### EXCERPTED DATA

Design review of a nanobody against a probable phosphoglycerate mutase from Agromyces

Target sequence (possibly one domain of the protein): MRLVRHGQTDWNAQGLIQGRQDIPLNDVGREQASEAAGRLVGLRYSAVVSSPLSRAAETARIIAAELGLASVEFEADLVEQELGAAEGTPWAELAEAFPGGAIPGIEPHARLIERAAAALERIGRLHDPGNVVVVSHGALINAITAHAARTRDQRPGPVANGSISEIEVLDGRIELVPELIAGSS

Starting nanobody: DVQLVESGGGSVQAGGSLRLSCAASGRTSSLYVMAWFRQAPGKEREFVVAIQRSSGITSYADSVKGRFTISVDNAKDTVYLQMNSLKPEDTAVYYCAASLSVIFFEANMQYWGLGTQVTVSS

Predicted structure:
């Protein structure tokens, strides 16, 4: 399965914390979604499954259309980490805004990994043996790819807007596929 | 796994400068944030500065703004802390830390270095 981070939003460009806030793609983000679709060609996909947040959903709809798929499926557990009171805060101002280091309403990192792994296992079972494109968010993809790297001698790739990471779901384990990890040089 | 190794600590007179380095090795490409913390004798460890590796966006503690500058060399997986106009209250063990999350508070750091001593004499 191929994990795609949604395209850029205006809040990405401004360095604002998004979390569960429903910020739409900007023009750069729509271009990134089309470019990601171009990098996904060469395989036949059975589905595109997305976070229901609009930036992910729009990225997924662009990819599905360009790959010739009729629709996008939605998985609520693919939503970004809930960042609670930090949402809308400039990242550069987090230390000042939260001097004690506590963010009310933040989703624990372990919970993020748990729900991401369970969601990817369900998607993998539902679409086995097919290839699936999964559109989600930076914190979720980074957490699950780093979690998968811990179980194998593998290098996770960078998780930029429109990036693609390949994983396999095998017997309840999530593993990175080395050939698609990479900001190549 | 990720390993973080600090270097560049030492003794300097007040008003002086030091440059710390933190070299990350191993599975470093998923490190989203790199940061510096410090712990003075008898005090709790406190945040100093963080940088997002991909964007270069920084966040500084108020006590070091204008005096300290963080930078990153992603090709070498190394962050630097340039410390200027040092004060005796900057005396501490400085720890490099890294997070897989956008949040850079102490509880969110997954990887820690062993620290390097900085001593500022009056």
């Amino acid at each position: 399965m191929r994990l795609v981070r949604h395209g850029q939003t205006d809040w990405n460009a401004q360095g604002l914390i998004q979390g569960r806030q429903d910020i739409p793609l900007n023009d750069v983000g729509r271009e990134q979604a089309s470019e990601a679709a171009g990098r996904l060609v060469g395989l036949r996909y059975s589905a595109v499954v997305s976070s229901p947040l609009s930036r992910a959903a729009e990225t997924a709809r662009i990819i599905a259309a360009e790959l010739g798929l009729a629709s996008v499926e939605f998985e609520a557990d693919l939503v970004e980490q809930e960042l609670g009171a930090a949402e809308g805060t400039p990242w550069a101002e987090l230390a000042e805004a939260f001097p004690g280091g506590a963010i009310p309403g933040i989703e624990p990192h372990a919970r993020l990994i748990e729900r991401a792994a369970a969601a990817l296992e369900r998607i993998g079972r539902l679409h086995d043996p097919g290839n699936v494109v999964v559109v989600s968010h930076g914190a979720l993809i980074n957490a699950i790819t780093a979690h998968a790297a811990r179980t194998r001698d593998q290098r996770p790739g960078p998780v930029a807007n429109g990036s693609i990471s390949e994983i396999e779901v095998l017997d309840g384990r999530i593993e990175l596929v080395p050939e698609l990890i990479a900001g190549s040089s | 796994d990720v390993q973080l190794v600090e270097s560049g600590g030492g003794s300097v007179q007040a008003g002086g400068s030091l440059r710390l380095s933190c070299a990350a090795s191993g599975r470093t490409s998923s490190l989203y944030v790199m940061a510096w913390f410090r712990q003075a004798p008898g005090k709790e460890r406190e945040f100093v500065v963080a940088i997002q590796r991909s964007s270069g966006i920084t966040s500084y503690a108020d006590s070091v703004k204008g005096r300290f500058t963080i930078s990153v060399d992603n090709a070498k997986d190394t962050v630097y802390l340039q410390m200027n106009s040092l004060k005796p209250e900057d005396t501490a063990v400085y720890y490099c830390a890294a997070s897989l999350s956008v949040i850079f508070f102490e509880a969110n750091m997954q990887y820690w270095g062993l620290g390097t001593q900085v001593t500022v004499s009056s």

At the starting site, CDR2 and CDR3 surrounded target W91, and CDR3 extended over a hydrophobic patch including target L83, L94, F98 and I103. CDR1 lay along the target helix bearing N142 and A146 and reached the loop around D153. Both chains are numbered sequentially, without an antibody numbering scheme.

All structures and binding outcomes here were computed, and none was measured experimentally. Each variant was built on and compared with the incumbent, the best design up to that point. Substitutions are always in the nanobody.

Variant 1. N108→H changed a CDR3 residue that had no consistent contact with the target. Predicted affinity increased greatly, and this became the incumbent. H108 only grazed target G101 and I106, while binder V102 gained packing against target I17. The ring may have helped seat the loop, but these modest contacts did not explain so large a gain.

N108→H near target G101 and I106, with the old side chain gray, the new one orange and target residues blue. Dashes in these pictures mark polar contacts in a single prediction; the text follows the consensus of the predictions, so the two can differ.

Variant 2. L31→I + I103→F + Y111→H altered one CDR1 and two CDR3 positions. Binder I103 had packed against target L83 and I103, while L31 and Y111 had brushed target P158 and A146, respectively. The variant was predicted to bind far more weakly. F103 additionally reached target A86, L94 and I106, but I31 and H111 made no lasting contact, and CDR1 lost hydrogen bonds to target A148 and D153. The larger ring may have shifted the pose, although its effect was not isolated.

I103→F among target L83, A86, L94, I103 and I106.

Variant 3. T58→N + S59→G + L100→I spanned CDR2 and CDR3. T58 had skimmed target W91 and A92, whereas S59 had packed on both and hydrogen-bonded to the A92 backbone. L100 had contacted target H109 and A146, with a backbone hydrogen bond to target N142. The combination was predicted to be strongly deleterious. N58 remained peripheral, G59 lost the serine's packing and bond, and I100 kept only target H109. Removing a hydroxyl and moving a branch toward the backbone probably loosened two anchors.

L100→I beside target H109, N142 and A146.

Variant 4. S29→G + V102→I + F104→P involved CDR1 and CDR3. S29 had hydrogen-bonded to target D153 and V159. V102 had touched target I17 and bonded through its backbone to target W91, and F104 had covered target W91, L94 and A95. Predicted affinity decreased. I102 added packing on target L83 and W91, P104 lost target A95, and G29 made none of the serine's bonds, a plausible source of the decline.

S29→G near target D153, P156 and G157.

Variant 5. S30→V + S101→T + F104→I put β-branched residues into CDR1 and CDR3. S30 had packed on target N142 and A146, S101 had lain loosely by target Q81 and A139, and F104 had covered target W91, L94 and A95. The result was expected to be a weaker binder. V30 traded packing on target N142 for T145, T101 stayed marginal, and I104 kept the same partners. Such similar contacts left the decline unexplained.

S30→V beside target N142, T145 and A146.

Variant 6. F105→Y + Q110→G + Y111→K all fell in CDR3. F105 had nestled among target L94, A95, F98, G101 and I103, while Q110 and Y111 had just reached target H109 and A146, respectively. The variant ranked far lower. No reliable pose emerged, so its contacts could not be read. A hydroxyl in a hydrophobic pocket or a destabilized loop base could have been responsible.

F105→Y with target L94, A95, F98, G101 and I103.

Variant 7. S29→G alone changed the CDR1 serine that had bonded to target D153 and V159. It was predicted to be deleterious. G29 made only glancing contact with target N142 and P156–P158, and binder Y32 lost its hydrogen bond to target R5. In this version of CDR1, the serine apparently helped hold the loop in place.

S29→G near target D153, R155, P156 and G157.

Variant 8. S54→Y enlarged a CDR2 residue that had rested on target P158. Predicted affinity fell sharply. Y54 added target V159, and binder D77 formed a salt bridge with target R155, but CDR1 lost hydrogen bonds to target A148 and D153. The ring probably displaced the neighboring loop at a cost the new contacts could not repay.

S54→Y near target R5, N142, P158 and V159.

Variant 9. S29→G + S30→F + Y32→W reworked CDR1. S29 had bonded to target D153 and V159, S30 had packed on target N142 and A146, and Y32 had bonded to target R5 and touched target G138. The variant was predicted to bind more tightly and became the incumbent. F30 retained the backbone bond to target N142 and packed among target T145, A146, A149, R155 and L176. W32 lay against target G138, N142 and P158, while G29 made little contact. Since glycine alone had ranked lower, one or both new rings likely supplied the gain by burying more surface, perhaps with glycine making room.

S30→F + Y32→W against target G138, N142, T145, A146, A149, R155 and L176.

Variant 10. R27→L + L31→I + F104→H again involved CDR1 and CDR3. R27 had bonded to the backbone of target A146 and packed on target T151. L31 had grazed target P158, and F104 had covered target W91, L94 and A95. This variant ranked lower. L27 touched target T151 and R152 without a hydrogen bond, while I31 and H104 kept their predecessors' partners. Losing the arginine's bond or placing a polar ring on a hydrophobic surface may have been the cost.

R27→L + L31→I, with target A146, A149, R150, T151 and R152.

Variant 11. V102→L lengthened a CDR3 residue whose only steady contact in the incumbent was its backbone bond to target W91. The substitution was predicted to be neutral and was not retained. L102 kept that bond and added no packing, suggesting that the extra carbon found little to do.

######

> _TASK TO COMPLETE_:
Only the lines above starting with the one with "Variant 3. T58→N" and going through the one with "F105→Y with target" are to be copied, word for word and with both ends kept.

> _ANSWER FOR THE TASK_:
Variant 3. T58→N + S59→G + L100→I spanned CDR2 and CDR3. T58 had skimmed target W91 and A92, whereas S59 had packed on both and hydrogen-bonded to the A92 backbone. L100 had contacted target H109 and A146, with a backbone hydrogen bond to target N142. The combination was predicted to be strongly deleterious. N58 remained peripheral, G59 lost the serine's packing and bond, and I100 kept only target H109. Removing a hydroxyl and moving a branch toward the backbone probably loosened two anchors.

L100→I beside target H109, N142 and A146.

Variant 4. S29→G + V102→I + F104→P involved CDR1 and CDR3. S29 had hydrogen-bonded to target D153 and V159. V102 had touched target I17 and bonded through its backbone to target W91, and F104 had covered target W91, L94 and A95. Predicted affinity decreased. I102 added packing on target L83 and W91, P104 lost target A95, and G29 made none of the serine's bonds, a plausible source of the decline.

S29→G near target D153, P156 and G157.

Variant 5. S30→V + S101→T + F104→I put β-branched residues into CDR1 and CDR3. S30 had packed on target N142 and A146, S101 had lain loosely by target Q81 and A139, and F104 had covered target W91, L94 and A95. The result was expected to be a weaker binder. V30 traded packing on target N142 for T145, T101 stayed marginal, and I104 kept the same partners. Such similar contacts left the decline unexplained.

S30→V beside target N142, T145 and A146.

Variant 6. F105→Y + Q110→G + Y111→K all fell in CDR3. F105 had nestled among target L94, A95, F98, G101 and I103, while Q110 and Y111 had just reached target H109 and A146, respectively. The variant ranked far lower. No reliable pose emerged, so its contacts could not be read. A hydroxyl in a hydrophobic pocket or a destabilized loop base could have been responsible.

F105→Y with target L94, A95, F98, G101 and I103.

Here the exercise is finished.